Problem ▸
Include the line containing "Q: What happens with E23P, E42P and Y43K?" and every line after it up to the end of the material below; reproduce them exactly and drop the pictures.

** Information provided follows **

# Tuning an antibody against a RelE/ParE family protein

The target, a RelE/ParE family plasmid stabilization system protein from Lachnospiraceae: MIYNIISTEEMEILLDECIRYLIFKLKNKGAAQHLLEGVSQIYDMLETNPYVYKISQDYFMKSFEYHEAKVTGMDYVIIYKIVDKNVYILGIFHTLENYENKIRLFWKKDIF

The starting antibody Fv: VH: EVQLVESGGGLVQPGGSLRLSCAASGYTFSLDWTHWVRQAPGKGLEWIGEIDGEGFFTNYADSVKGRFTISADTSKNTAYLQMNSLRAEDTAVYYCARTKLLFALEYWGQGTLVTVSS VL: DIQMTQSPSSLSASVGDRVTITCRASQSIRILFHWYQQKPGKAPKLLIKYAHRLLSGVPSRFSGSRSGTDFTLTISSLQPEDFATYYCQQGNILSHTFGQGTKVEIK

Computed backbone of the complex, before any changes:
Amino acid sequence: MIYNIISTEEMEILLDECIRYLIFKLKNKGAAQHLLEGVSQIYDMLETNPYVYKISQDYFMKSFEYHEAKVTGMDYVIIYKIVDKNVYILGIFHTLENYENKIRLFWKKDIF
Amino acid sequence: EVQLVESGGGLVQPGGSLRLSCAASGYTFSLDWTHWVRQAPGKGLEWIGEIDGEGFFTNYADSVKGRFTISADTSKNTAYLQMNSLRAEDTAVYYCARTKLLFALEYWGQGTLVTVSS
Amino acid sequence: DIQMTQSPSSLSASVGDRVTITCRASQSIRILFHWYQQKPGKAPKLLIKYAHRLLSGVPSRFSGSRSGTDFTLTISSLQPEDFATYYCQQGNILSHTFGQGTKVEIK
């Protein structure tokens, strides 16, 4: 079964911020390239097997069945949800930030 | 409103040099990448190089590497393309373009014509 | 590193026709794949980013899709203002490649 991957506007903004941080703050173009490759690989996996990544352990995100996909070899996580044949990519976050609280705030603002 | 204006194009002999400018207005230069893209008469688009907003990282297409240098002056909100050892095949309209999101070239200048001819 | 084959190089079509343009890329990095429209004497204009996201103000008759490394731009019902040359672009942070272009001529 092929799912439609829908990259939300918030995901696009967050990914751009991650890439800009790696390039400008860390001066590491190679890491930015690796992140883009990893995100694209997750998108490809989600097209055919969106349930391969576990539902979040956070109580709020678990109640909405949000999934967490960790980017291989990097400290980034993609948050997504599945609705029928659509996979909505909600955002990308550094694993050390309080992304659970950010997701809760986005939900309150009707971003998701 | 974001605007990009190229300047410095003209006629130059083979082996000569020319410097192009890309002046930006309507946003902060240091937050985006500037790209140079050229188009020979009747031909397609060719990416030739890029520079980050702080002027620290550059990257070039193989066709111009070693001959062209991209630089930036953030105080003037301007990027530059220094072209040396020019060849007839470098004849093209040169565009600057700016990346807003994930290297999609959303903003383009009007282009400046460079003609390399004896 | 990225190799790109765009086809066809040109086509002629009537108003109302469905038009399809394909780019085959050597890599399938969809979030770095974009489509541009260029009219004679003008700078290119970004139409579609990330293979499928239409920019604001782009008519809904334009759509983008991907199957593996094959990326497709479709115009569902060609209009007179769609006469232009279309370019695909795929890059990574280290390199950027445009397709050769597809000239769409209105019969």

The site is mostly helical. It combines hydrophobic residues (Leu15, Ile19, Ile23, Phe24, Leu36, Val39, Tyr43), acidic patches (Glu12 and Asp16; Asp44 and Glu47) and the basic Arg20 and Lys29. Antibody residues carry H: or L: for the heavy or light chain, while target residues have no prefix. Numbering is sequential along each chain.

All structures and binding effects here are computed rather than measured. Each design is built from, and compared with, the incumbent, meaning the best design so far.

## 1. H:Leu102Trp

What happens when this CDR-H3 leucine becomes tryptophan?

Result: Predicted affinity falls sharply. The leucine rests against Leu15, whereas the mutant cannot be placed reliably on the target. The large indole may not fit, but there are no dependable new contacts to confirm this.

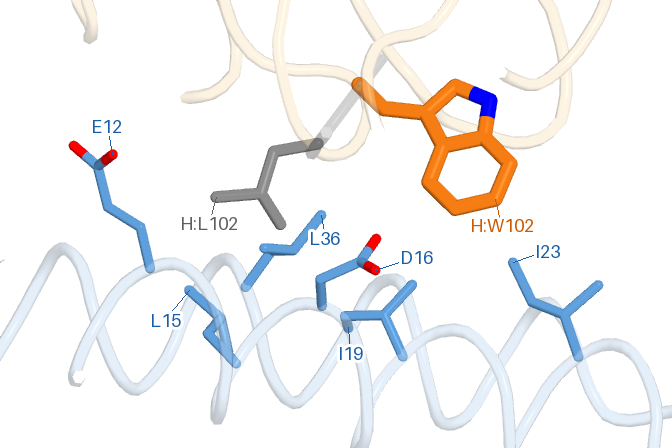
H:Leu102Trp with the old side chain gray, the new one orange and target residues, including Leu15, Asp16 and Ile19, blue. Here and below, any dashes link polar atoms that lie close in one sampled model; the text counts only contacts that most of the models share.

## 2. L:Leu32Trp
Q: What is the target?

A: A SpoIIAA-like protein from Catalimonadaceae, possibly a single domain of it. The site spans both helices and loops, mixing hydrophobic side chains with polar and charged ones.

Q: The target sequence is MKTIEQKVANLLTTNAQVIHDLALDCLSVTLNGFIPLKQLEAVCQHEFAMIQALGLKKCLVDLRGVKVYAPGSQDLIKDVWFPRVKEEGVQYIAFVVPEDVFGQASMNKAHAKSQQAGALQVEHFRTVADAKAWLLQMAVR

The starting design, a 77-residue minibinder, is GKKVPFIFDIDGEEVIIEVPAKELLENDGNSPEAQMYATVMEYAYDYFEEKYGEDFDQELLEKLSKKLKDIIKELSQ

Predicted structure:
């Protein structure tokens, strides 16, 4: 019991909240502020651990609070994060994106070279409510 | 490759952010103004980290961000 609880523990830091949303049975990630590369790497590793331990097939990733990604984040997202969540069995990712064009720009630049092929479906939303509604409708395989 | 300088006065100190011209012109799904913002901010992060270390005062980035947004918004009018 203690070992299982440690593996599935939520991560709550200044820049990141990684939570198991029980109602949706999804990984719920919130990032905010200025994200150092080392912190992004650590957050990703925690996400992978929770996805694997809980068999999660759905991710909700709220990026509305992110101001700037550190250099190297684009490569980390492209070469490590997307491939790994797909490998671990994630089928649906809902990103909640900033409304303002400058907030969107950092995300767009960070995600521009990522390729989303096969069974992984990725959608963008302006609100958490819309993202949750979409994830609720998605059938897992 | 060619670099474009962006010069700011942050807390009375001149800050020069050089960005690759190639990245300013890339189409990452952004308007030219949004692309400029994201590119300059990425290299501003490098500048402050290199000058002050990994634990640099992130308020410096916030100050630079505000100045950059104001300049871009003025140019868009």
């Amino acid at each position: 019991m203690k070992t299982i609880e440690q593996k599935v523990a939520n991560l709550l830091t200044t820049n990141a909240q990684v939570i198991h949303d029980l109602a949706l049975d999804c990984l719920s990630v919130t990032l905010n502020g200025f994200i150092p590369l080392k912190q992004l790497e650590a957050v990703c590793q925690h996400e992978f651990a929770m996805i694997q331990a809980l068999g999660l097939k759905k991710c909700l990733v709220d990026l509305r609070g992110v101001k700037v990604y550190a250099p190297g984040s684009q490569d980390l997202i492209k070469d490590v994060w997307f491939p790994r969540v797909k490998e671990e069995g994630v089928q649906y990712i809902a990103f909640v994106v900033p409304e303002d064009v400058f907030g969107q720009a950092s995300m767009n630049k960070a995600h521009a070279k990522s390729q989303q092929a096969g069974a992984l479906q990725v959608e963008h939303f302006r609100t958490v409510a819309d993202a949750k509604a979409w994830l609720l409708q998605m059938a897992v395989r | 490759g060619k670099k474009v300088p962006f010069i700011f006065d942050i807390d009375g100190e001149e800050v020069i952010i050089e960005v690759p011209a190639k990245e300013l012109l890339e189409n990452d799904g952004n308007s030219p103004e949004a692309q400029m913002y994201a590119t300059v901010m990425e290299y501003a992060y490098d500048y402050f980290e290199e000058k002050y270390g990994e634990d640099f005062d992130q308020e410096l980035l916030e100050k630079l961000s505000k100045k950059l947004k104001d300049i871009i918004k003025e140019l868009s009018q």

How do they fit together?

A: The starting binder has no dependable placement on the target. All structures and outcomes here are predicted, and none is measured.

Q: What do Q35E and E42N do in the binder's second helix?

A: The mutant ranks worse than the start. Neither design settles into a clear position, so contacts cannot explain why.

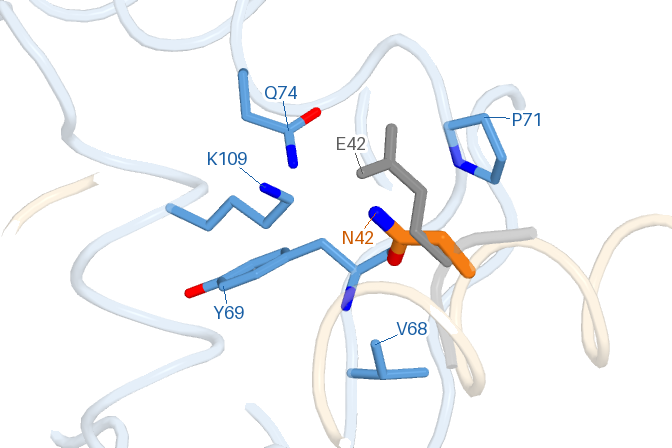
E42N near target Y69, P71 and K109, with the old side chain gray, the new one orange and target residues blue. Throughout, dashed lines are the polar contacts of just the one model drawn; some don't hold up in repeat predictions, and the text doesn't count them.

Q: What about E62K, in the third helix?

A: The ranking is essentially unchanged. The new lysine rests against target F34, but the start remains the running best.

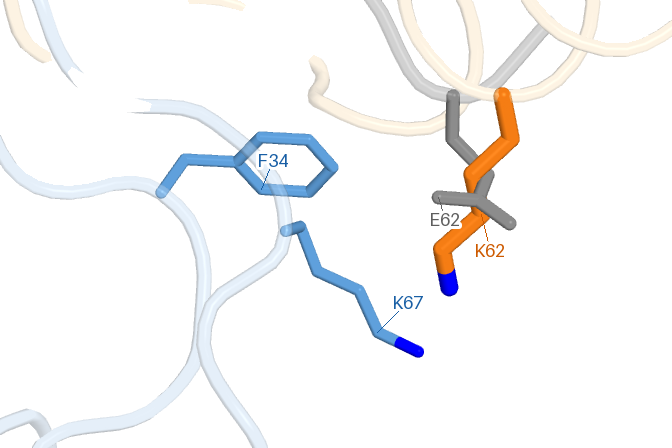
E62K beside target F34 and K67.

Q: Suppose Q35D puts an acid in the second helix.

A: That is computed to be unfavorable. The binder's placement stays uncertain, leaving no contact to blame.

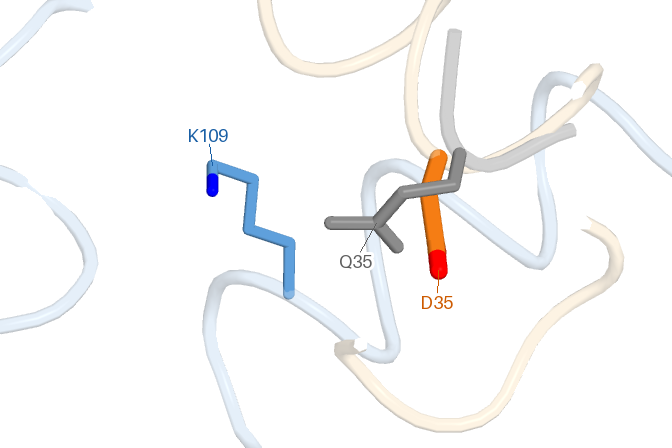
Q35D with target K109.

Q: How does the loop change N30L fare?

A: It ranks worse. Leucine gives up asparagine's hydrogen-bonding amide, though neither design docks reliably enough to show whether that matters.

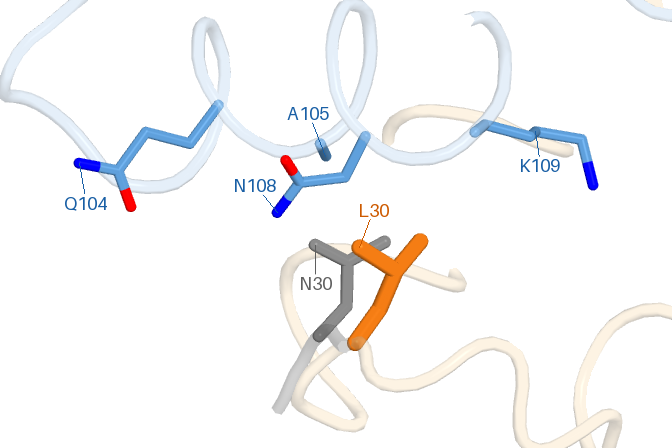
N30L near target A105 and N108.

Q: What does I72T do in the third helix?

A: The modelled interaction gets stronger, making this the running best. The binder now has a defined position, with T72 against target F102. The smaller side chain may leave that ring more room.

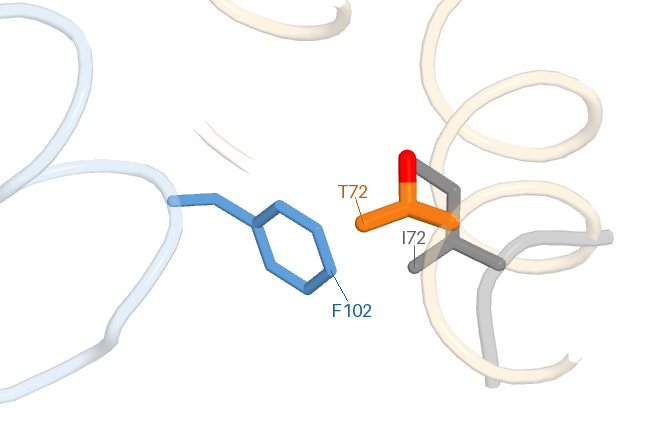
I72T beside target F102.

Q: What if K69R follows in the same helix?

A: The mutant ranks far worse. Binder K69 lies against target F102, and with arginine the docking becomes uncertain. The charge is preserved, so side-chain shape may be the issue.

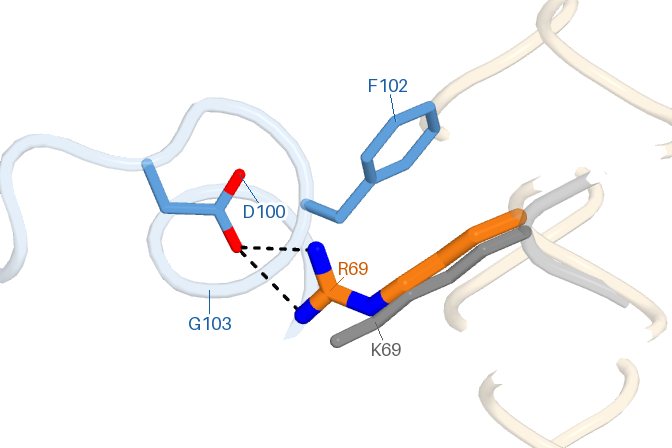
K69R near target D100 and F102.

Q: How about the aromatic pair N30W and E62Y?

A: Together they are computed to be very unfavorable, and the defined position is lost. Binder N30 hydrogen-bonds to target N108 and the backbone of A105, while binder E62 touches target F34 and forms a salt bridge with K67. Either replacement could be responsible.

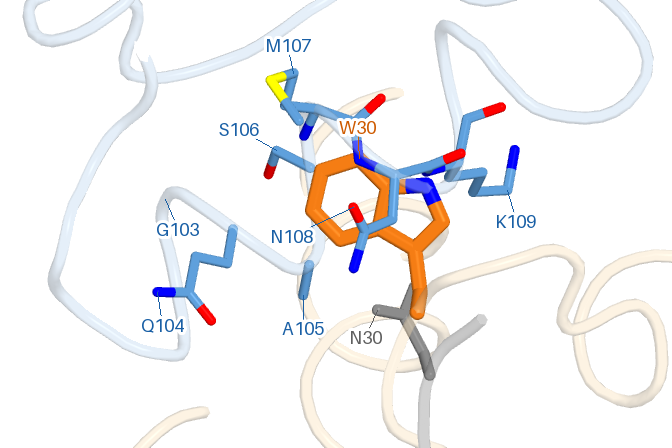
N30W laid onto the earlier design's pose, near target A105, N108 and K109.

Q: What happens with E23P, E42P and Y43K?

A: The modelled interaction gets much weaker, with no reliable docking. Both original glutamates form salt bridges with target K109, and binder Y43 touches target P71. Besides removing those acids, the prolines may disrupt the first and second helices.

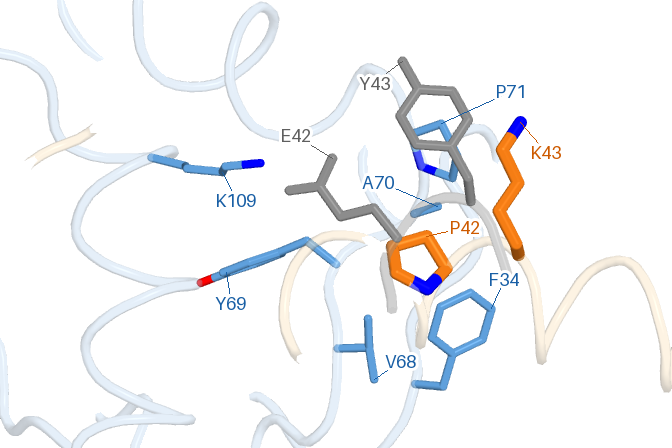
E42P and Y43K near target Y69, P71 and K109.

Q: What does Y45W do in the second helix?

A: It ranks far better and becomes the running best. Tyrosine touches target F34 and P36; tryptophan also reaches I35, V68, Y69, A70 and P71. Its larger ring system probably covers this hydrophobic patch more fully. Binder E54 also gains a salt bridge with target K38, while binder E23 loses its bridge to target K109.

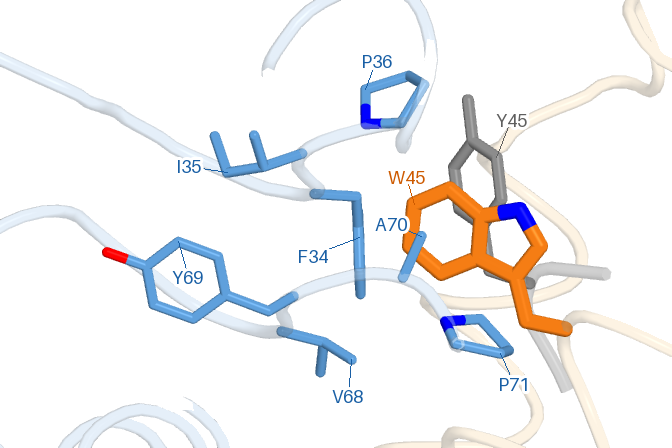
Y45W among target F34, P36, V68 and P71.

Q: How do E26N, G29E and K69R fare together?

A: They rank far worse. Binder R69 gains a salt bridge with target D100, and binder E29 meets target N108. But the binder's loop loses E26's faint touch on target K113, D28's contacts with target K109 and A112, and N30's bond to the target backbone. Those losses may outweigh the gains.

** End of Information provided **

Task solution ▸
Q: What happens with E23P, E42P and Y43K?

A: The modelled interaction gets much weaker, with no reliable docking. Both original glutamates form salt bridges with target K109, and binder Y43 touches target P71. Besides removing those acids, the prolines may disrupt the first and second helices.

E42P and Y43K near target Y69, P71 and K109.

Q: What does Y45W do in the second helix?

A: It ranks far better and becomes the running best. Tyrosine touches target F34 and P36; tryptophan also reaches I35, V68, Y69, A70 and P71. Its larger ring system probably covers this hydrophobic patch more fully. Binder E54 also gains a salt bridge with target K38, while binder E23 loses its bridge to target K109.

Y45W among target F34, P36, V68 and P71.

Q: How do E26N, G29E and K69R fare together?

A: They rank far worse. Binder R69 gains a salt bridge with target D100, and binder E29 meets target N108. But the binder's loop loses E26's faint touch on target K113, D28's contacts with target K109 and A112, and N30's bond to the target backbone. Those losses may outweigh the gains.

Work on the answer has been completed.